Zu den vorgeschlagenen Änderungen gehört die Möglichkeit, Informationen aus Datensystemen zu beschaffen, die für militärische Aktivitäten genutzt werden oder die eine ernsthafte Bedrohung für die nationale Sicherheit darstellen könnten. Eine neue Bestimmung soll zudem die Möglichkeit schaffen, solche Systeme im Ausland mithilfe datentechnischer Methoden zu stören oder zu modifizieren.
Der Vorschlag sieht außerdem vor, dass die Definition der Militärnachrichtendienstbehörde auf die Finnischen Streitkräfte (Puolustusvoimat) – einschließlich Heer, Marine und Luftwaffe – ausgeweitet wird, mit Zugang zu bestimmten Methoden wie der Funksignalaufklärung. Der Finnische Grenzschutz (Rajavartiolaitos) soll auf Anfrage bei der Nachrichtengewinnung unterstützen können.

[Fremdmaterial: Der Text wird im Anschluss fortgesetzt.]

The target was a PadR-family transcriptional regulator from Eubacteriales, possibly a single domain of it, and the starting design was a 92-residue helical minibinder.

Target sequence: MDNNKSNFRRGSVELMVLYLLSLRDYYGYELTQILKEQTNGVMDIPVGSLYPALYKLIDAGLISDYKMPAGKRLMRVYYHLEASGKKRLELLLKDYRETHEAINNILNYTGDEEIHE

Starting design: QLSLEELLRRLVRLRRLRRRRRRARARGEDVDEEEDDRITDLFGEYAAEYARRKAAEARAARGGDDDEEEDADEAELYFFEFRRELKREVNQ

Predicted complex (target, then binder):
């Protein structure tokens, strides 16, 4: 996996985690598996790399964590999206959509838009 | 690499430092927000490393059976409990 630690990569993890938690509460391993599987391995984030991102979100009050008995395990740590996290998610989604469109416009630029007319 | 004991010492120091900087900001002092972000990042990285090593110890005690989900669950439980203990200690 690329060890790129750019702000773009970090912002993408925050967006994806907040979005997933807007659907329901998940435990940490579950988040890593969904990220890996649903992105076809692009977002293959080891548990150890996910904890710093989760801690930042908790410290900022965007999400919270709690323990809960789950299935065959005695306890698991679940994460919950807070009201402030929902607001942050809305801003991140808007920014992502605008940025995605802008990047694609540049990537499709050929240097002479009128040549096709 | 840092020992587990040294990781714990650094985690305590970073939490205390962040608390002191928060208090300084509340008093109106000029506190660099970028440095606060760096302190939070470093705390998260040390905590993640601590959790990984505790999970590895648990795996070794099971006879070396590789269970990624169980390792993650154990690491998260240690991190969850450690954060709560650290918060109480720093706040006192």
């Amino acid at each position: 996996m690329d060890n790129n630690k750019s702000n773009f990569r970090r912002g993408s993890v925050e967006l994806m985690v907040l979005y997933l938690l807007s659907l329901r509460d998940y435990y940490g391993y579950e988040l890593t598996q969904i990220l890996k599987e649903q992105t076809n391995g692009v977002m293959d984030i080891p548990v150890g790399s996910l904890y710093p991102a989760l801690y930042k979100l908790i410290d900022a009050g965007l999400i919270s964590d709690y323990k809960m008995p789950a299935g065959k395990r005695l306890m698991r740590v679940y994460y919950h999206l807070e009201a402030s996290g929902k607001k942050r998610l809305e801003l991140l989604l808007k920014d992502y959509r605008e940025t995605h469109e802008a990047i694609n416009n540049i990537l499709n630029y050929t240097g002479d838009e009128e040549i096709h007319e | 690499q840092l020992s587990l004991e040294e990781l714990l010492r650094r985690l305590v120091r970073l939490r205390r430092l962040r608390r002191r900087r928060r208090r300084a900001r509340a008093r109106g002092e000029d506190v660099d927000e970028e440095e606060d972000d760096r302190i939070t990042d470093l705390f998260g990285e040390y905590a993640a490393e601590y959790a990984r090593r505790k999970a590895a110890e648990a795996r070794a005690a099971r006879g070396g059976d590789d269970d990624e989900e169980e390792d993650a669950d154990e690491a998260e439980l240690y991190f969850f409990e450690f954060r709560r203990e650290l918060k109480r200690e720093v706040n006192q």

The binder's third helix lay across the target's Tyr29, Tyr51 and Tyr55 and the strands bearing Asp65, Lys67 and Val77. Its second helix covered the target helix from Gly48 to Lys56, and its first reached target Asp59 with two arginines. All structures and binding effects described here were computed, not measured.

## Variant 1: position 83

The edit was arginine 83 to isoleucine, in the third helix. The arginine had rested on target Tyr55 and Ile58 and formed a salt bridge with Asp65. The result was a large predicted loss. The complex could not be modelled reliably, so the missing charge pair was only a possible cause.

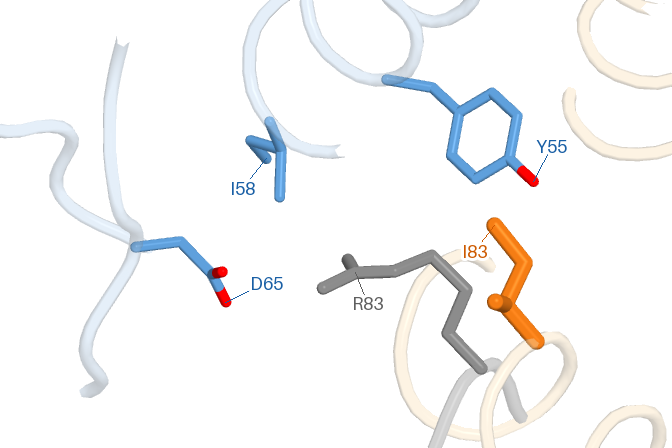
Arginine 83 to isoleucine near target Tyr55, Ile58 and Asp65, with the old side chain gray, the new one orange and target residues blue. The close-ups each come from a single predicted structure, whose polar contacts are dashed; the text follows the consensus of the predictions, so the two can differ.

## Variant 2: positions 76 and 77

Der Informationsaustausch zwischen Nachrichtendienstbehörden und unter anderem der Steuerverwaltung, der Finanzaufsichtsbehörde sowie Renteneinrichtungen soll ausgeweitet werden, um die Erstellung von Erfüllungsberichten zu erleichtern. Die Änderungen stützen sich unter anderem auf Erfahrungen aus der Anwendung des geltenden Gesetzes sowie auf technische Entwicklungen.